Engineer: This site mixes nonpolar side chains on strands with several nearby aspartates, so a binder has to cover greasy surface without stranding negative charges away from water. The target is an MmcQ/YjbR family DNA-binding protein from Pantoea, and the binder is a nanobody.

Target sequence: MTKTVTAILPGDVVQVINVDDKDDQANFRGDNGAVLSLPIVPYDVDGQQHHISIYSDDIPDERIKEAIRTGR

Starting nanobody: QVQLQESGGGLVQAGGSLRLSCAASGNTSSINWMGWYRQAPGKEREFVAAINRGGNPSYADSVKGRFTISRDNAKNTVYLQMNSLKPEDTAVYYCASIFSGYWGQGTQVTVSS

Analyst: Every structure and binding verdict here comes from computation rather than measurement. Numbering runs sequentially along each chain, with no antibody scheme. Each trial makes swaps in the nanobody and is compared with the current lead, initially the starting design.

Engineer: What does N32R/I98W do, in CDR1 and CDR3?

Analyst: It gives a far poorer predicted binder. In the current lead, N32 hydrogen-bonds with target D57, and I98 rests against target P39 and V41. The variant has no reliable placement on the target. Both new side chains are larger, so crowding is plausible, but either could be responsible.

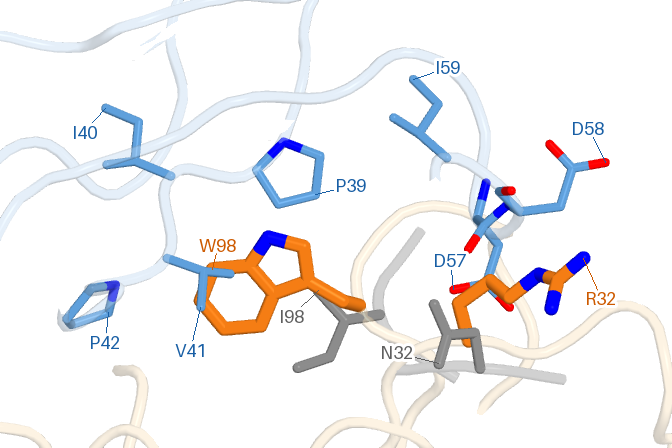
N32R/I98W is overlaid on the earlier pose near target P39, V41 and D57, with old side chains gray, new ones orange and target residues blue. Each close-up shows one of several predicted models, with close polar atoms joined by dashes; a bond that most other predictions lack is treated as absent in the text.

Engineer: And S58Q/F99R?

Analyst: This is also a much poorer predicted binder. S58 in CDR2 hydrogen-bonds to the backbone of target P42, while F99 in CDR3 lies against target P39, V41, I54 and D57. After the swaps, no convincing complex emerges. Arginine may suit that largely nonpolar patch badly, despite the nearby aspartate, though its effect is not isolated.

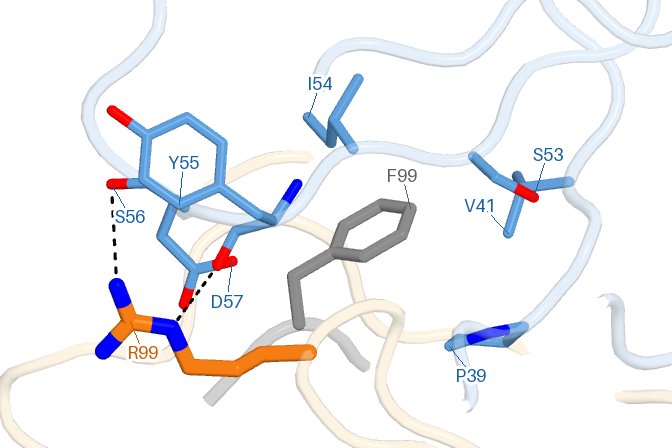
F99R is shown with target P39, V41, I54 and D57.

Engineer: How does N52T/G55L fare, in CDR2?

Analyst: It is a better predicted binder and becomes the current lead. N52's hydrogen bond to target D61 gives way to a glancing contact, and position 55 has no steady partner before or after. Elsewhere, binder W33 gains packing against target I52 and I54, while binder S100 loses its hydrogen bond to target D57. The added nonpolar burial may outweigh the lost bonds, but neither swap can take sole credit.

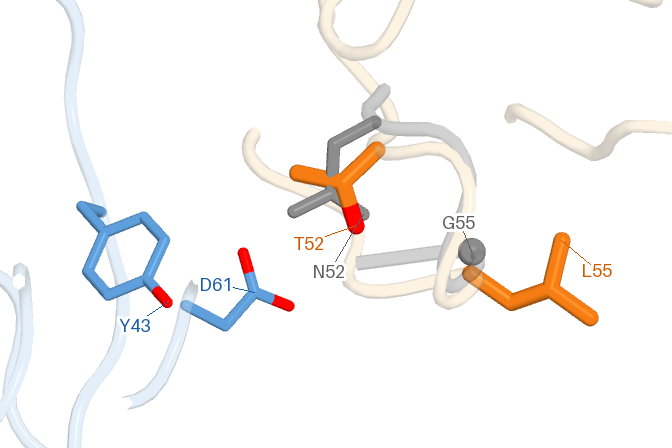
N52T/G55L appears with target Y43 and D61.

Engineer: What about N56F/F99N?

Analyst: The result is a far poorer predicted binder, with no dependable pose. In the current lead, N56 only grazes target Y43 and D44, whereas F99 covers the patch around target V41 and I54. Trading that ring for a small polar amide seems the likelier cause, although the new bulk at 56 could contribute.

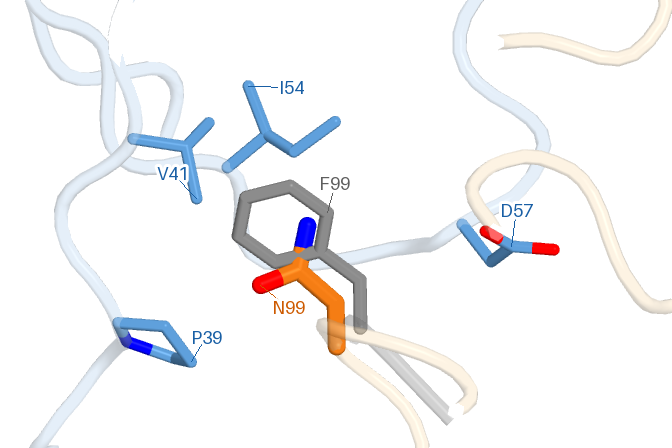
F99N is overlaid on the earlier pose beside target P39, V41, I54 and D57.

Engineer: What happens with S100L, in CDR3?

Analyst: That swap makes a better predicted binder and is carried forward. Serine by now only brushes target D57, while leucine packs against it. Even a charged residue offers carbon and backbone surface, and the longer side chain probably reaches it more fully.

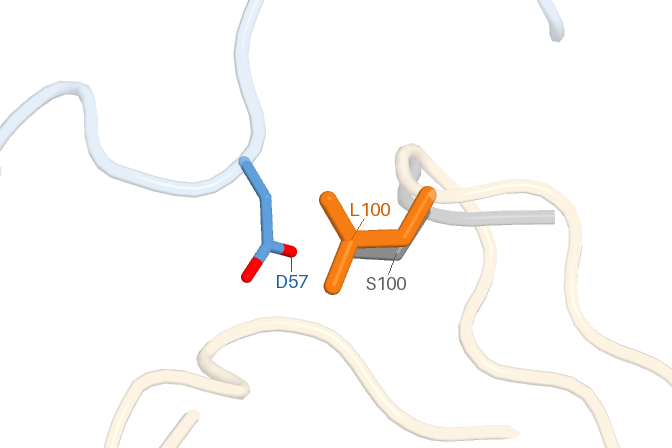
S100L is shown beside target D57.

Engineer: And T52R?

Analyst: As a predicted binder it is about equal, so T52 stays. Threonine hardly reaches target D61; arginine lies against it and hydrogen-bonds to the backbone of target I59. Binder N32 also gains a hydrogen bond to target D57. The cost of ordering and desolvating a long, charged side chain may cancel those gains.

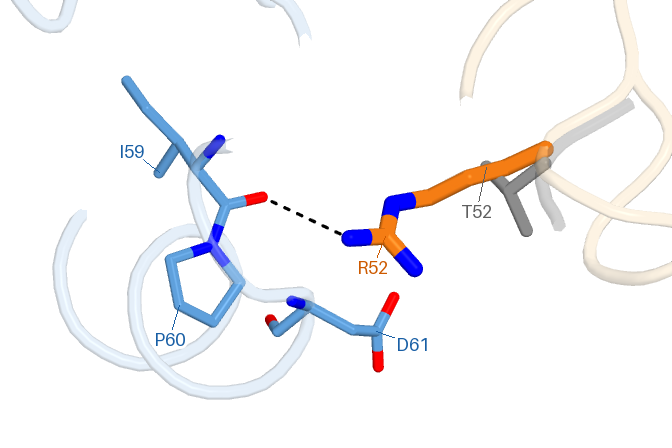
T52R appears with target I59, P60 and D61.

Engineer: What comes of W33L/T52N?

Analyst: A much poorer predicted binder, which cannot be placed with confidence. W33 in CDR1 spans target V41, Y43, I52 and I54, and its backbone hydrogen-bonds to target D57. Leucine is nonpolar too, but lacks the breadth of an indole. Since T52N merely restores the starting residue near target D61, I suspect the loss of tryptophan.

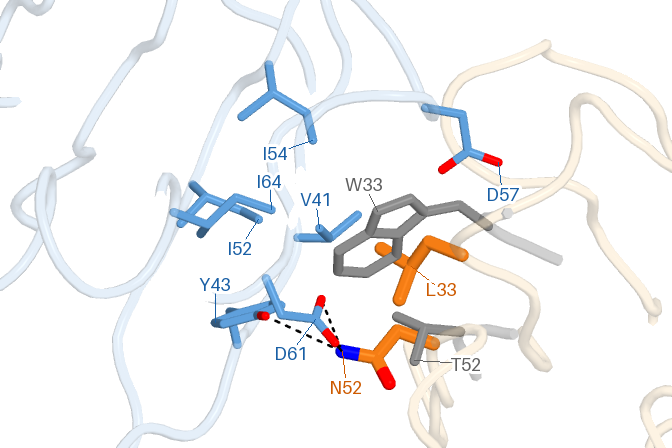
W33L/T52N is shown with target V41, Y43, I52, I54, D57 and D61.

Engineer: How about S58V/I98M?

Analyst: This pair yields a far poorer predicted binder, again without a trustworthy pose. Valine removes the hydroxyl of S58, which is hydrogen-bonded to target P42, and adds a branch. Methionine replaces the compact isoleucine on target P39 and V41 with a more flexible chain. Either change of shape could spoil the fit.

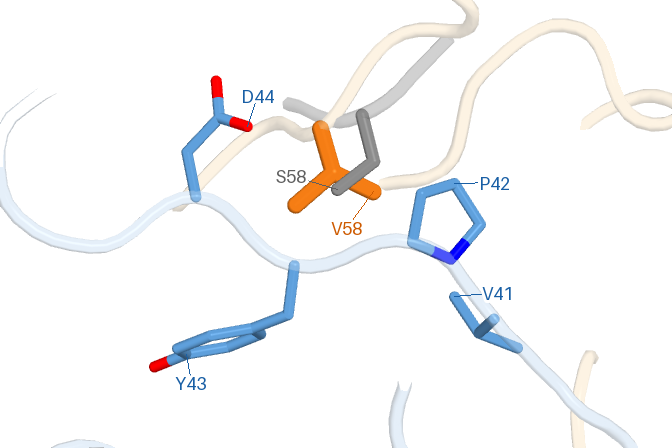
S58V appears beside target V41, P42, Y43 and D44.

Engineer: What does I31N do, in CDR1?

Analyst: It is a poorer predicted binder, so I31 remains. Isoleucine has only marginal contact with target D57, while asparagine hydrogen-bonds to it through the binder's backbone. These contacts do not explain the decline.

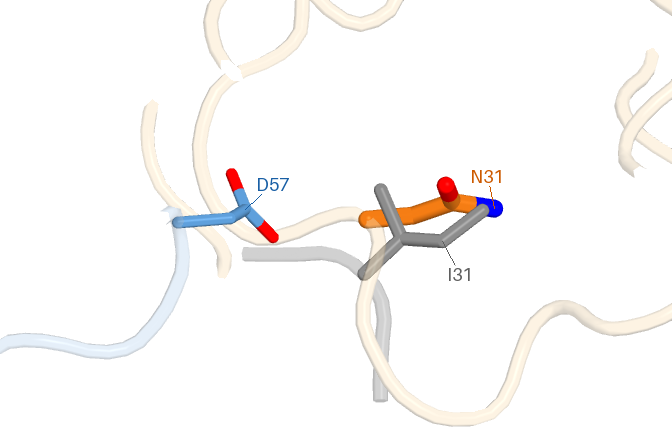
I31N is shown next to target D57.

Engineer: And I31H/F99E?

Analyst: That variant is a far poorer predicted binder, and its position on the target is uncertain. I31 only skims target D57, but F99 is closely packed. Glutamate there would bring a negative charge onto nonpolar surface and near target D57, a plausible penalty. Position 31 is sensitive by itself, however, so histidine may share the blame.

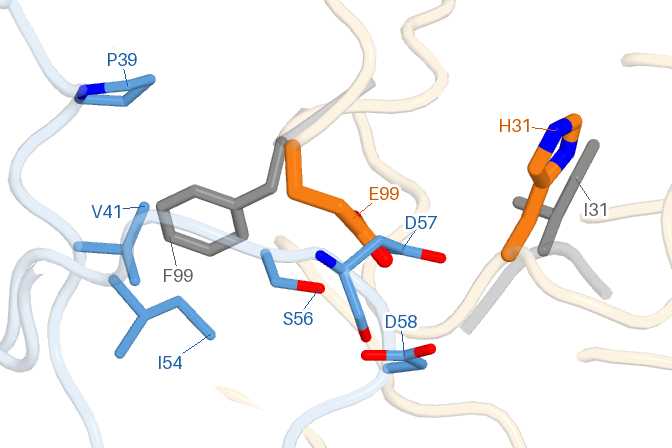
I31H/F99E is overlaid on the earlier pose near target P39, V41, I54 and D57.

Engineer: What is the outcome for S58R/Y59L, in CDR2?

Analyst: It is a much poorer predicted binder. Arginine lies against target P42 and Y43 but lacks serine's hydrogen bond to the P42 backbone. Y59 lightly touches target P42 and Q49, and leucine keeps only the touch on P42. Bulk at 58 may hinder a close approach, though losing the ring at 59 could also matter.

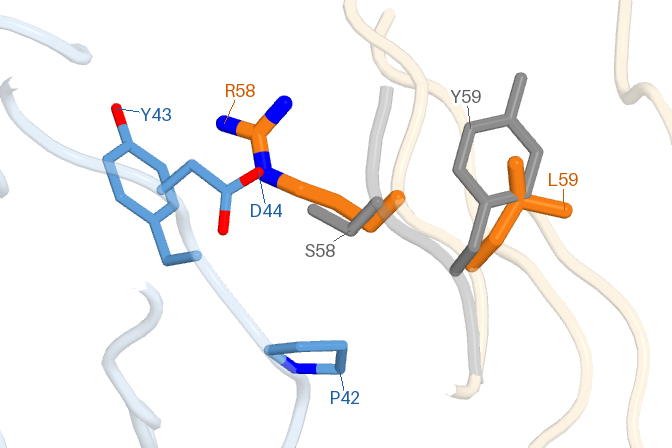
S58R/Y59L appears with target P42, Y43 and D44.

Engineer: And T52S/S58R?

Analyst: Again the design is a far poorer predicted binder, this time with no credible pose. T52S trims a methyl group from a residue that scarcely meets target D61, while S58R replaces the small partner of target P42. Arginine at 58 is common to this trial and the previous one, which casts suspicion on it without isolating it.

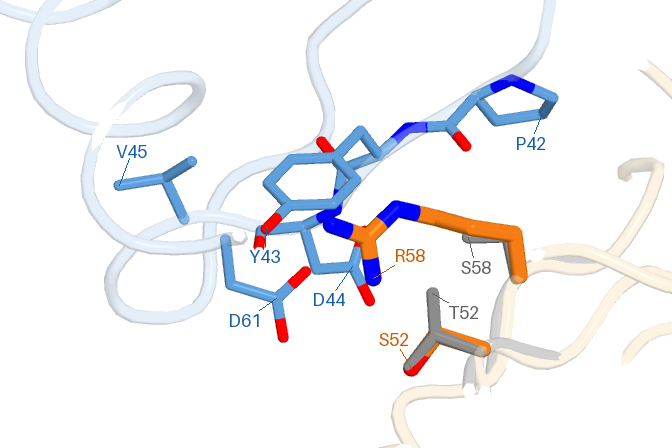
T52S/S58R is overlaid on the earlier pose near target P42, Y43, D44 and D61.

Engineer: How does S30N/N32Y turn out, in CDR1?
□ □ □
* ACTIVITY: Go to the line in the material above that contains "Engineer: And T52R?" and copy exactly from there through the line that contains "Analyst: As a", stopping after it.

* THE COMPLETED TASK:
Engineer: And T52R?

Analyst: As a predicted binder it is about equal, so T52 stays. Threonine hardly reaches target D61; arginine lies against it and hydrogen-bonds to the backbone of target I59. Binder N32 also gains a hydrogen bond to target D57. The cost of ordering and desolvating a long, charged side chain may cancel those gains.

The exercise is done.